→ **SUPPLIED INFORMATION**

+ + + + +

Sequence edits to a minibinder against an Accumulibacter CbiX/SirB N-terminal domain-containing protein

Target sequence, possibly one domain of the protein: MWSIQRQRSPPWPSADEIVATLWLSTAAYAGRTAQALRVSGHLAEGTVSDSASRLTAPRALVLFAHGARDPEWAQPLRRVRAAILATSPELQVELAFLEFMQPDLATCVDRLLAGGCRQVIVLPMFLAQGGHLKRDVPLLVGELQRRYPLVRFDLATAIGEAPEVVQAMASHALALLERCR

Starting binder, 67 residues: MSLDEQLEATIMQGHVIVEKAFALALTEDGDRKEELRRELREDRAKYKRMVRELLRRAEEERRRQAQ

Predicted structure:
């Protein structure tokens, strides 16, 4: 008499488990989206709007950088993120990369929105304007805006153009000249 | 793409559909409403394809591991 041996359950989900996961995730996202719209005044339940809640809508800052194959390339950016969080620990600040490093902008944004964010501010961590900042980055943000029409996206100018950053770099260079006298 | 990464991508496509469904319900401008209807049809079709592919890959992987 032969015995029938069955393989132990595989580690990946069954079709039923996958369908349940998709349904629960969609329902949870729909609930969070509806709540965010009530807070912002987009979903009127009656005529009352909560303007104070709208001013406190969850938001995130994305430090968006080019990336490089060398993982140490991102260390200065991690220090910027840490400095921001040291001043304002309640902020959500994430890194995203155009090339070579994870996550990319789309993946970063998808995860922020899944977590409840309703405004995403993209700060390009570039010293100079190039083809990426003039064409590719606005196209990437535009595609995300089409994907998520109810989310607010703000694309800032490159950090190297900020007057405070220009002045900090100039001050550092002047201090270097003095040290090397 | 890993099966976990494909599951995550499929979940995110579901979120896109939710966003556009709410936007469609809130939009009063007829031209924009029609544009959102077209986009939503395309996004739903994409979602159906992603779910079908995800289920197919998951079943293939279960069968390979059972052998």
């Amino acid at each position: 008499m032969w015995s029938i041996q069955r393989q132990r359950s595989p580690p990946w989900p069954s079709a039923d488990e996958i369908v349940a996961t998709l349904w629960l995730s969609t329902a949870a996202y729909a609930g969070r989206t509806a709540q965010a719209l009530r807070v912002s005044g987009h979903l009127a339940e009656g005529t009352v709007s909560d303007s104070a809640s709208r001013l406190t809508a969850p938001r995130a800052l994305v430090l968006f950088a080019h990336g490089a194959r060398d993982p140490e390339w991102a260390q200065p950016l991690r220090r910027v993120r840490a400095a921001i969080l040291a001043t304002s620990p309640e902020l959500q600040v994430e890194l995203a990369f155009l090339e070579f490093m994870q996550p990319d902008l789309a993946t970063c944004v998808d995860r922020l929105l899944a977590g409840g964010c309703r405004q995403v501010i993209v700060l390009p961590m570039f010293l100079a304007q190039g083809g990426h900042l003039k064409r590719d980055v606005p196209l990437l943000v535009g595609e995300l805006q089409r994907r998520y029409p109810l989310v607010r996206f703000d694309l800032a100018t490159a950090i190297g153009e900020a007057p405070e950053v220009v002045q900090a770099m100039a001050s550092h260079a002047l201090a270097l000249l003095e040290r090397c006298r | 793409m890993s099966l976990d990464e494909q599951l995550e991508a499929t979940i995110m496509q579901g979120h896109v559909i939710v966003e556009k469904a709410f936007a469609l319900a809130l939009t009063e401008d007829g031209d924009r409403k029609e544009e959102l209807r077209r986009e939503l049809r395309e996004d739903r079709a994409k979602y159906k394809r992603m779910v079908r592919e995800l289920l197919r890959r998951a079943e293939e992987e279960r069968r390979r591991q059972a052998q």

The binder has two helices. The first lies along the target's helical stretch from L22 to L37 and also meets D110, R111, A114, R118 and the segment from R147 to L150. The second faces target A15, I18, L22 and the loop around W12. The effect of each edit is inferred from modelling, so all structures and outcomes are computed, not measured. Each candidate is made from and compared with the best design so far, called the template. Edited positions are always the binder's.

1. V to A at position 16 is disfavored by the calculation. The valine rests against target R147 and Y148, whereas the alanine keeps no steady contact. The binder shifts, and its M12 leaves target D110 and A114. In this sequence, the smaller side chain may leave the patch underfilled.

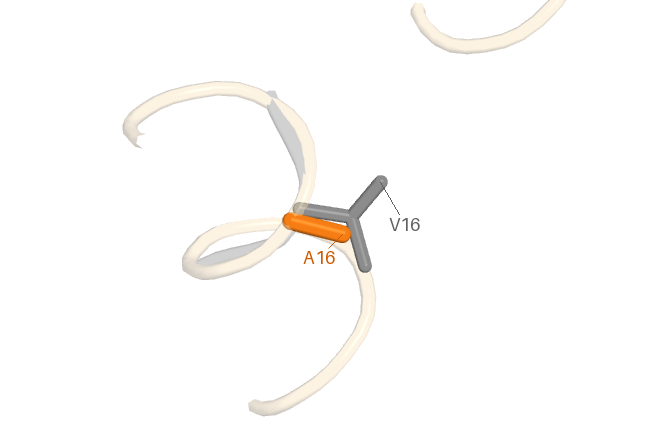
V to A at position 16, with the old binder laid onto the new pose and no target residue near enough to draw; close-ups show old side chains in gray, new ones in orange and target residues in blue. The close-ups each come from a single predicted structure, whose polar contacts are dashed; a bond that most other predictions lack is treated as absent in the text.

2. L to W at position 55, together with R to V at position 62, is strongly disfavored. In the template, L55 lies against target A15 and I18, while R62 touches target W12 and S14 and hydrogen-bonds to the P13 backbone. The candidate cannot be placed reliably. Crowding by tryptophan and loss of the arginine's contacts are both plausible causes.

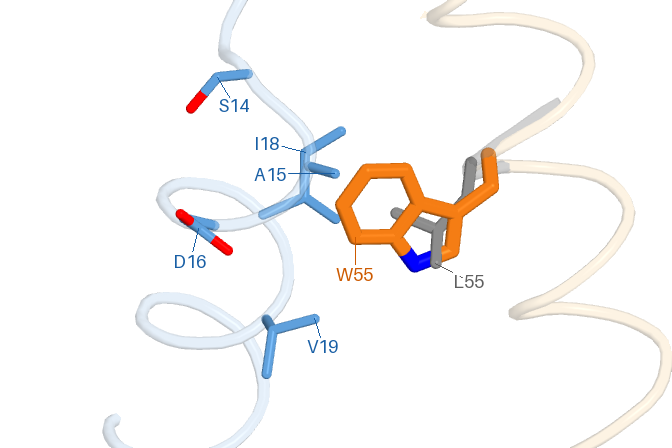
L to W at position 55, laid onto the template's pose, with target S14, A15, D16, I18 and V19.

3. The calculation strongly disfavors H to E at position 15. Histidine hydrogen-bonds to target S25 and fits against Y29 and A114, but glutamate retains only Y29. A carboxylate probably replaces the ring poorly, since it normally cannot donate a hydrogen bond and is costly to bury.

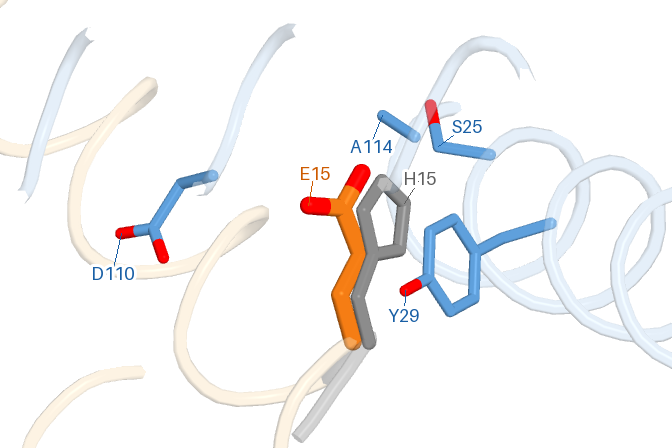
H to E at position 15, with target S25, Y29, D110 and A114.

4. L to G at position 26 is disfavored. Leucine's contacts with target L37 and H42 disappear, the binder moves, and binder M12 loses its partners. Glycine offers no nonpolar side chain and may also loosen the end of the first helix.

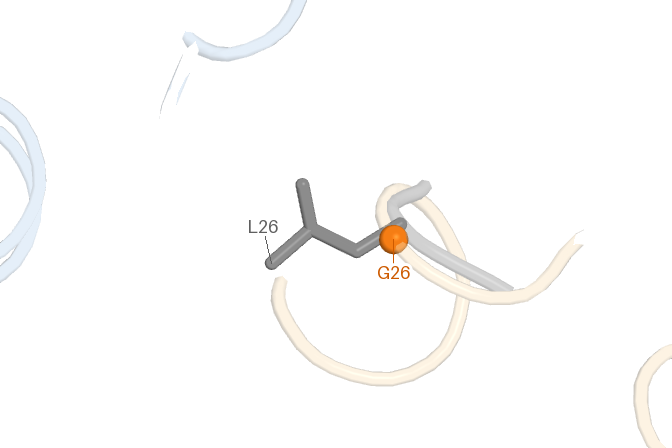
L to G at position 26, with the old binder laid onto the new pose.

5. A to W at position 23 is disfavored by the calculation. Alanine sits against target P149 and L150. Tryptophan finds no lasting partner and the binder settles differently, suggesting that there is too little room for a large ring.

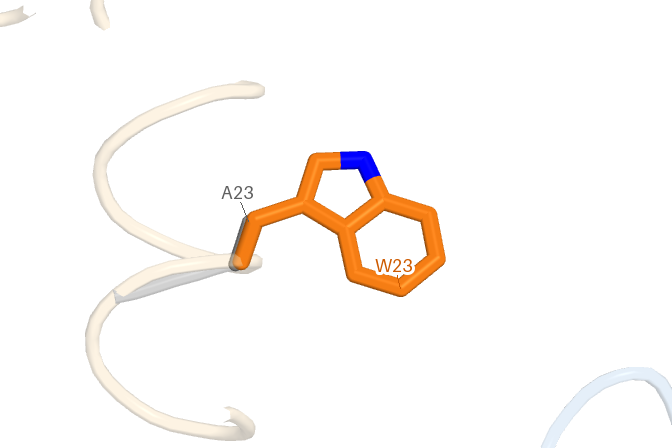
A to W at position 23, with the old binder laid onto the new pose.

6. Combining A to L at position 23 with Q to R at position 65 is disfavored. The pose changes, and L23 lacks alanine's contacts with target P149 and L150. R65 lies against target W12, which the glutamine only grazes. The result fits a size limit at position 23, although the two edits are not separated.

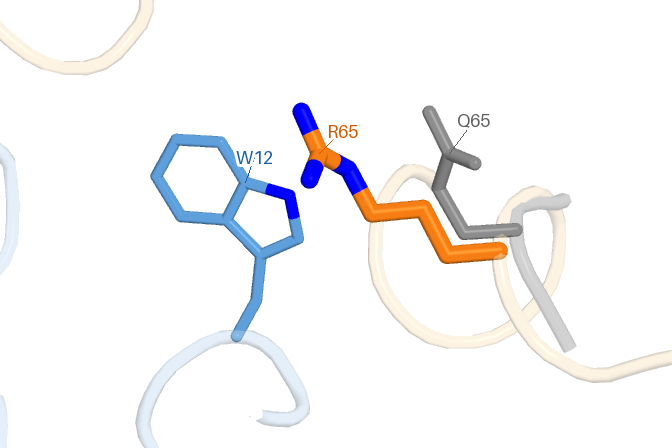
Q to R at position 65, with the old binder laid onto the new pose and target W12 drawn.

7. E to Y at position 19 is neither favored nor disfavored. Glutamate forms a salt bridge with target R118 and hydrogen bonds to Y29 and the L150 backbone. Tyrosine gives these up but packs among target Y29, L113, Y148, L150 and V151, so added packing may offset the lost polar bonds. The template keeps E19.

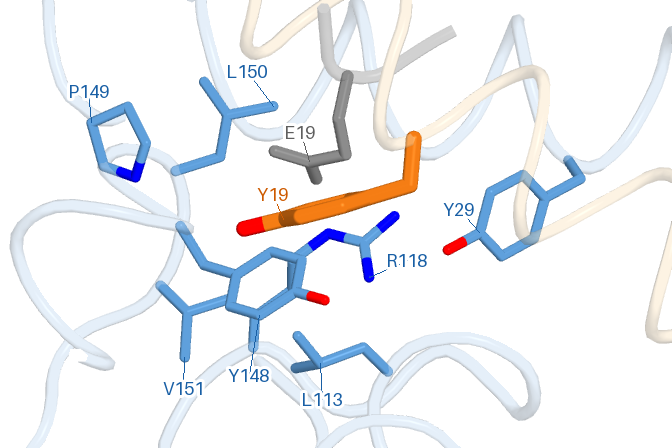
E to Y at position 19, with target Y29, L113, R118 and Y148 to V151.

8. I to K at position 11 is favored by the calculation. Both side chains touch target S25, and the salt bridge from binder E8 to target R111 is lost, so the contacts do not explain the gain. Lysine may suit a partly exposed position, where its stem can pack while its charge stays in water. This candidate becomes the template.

+ + + + +

Quote the data above in full and without alteration; skip the pictures.

Sequence edits to a minibinder against an Accumulibacter CbiX/SirB N-terminal domain-containing protein

Target sequence, possibly one domain of the protein: MWSIQRQRSPPWPSADEIVATLWLSTAAYAGRTAQALRVSGHLAEGTVSDSASRLTAPRALVLFAHGARDPEWAQPLRRVRAAILATSPELQVELAFLEFMQPDLATCVDRLLAGGCRQVIVLPMFLAQGGHLKRDVPLLVGELQRRYPLVRFDLATAIGEAPEVVQAMASHALALLERCR

Starting binder, 67 residues: MSLDEQLEATIMQGHVIVEKAFALALTEDGDRKEELRRELREDRAKYKRMVRELLRRAEEERRRQAQ

Predicted structure:
């Protein structure tokens, strides 16, 4: 008499488990989206709007950088993120990369929105304007805006153009000249 | 793409559909409403394809591991 041996359950989900996961995730996202719209005044339940809640809508800052194959390339950016969080620990600040490093902008944004964010501010961590900042980055943000029409996206100018950053770099260079006298 | 990464991508496509469904319900401008209807049809079709592919890959992987 032969015995029938069955393989132990595989580690990946069954079709039923996958369908349940998709349904629960969609329902949870729909609930969070509806709540965010009530807070912002987009979903009127009656005529009352909560303007104070709208001013406190969850938001995130994305430090968006080019990336490089060398993982140490991102260390200065991690220090910027840490400095921001040291001043304002309640902020959500994430890194995203155009090339070579994870996550990319789309993946970063998808995860922020899944977590409840309703405004995403993209700060390009570039010293100079190039083809990426003039064409590719606005196209990437535009595609995300089409994907998520109810989310607010703000694309800032490159950090190297900020007057405070220009002045900090100039001050550092002047201090270097003095040290090397 | 890993099966976990494909599951995550499929979940995110579901979120896109939710966003556009709410936007469609809130939009009063007829031209924009029609544009959102077209986009939503395309996004739903994409979602159906992603779910079908995800289920197919998951079943293939279960069968390979059972052998």
């Amino acid at each position: 008499m032969w015995s029938i041996q069955r393989q132990r359950s595989p580690p990946w989900p069954s079709a039923d488990e996958i369908v349940a996961t998709l349904w629960l995730s969609t329902a949870a996202y729909a609930g969070r989206t509806a709540q965010a719209l009530r807070v912002s005044g987009h979903l009127a339940e009656g005529t009352v709007s909560d303007s104070a809640s709208r001013l406190t809508a969850p938001r995130a800052l994305v430090l968006f950088a080019h990336g490089a194959r060398d993982p140490e390339w991102a260390q200065p950016l991690r220090r910027v993120r840490a400095a921001i969080l040291a001043t304002s620990p309640e902020l959500q600040v994430e890194l995203a990369f155009l090339e070579f490093m994870q996550p990319d902008l789309a993946t970063c944004v998808d995860r922020l929105l899944a977590g409840g964010c309703r405004q995403v501010i993209v700060l390009p961590m570039f010293l100079a304007q190039g083809g990426h900042l003039k064409r590719d980055v606005p196209l990437l943000v535009g595609e995300l805006q089409r994907r998520y029409p109810l989310v607010r996206f703000d694309l800032a100018t490159a950090i190297g153009e900020a007057p405070e950053v220009v002045q900090a770099m100039a001050s550092h260079a002047l201090a270097l000249l003095e040290r090397c006298r | 793409m890993s099966l976990d990464e494909q599951l995550e991508a499929t979940i995110m496509q579901g979120h896109v559909i939710v966003e556009k469904a709410f936007a469609l319900a809130l939009t009063e401008d007829g031209d924009r409403k029609e544009e959102l209807r077209r986009e939503l049809r395309e996004d739903r079709a994409k979602y159906k394809r992603m779910v079908r592919e995800l289920l197919r890959r998951a079943e293939e992987e279960r069968r390979r591991q059972a052998q």

The binder has two helices. The first lies along the target's helical stretch from L22 to L37 and also meets D110, R111, A114, R118 and the segment from R147 to L150. The second faces target A15, I18, L22 and the loop around W12. The effect of each edit is inferred from modelling, so all structures and outcomes are computed, not measured. Each candidate is made from and compared with the best design so far, called the template. Edited positions are always the binder's.

1. V to A at position 16 is disfavored by the calculation. The valine rests against target R147 and Y148, whereas the alanine keeps no steady contact. The binder shifts, and its M12 leaves target D110 and A114. In this sequence, the smaller side chain may leave the patch underfilled.

V to A at position 16, with the old binder laid onto the new pose and no target residue near enough to draw; close-ups show old side chains in gray, new ones in orange and target residues in blue. The close-ups each come from a single predicted structure, whose polar contacts are dashed; a bond that most other predictions lack is treated as absent in the text.

2. L to W at position 55, together with R to V at position 62, is strongly disfavored. In the template, L55 lies against target A15 and I18, while R62 touches target W12 and S14 and hydrogen-bonds to the P13 backbone. The candidate cannot be placed reliably. Crowding by tryptophan and loss of the arginine's contacts are both plausible causes.

L to W at position 55, laid onto the template's pose, with target S14, A15, D16, I18 and V19.

3. The calculation strongly disfavors H to E at position 15. Histidine hydrogen-bonds to target S25 and fits against Y29 and A114, but glutamate retains only Y29. A carboxylate probably replaces the ring poorly, since it normally cannot donate a hydrogen bond and is costly to bury.

H to E at position 15, with target S25, Y29, D110 and A114.

4. L to G at position 26 is disfavored. Leucine's contacts with target L37 and H42 disappear, the binder moves, and binder M12 loses its partners. Glycine offers no nonpolar side chain and may also loosen the end of the first helix.

L to G at position 26, with the old binder laid onto the new pose.

5. A to W at position 23 is disfavored by the calculation. Alanine sits against target P149 and L150. Tryptophan finds no lasting partner and the binder settles differently, suggesting that there is too little room for a large ring.

A to W at position 23, with the old binder laid onto the new pose.

6. Combining A to L at position 23 with Q to R at position 65 is disfavored. The pose changes, and L23 lacks alanine's contacts with target P149 and L150. R65 lies against target W12, which the glutamine only grazes. The result fits a size limit at position 23, although the two edits are not separated.

Q to R at position 65, with the old binder laid onto the new pose and target W12 drawn.

7. E to Y at position 19 is neither favored nor disfavored. Glutamate forms a salt bridge with target R118 and hydrogen bonds to Y29 and the L150 backbone. Tyrosine gives these up but packs among target Y29, L113, Y148, L150 and V151, so added packing may offset the lost polar bonds. The template keeps E19.

E to Y at position 19, with target Y29, L113, R118 and Y148 to V151.

8. I to K at position 11 is favored by the calculation. Both side chains touch target S25, and the salt bridge from binder E8 to target R111 is lost, so the contacts do not explain the gain. Lysine may suit a partly exposed position, where its stem can pack while its charge stays in water. This candidate becomes the template.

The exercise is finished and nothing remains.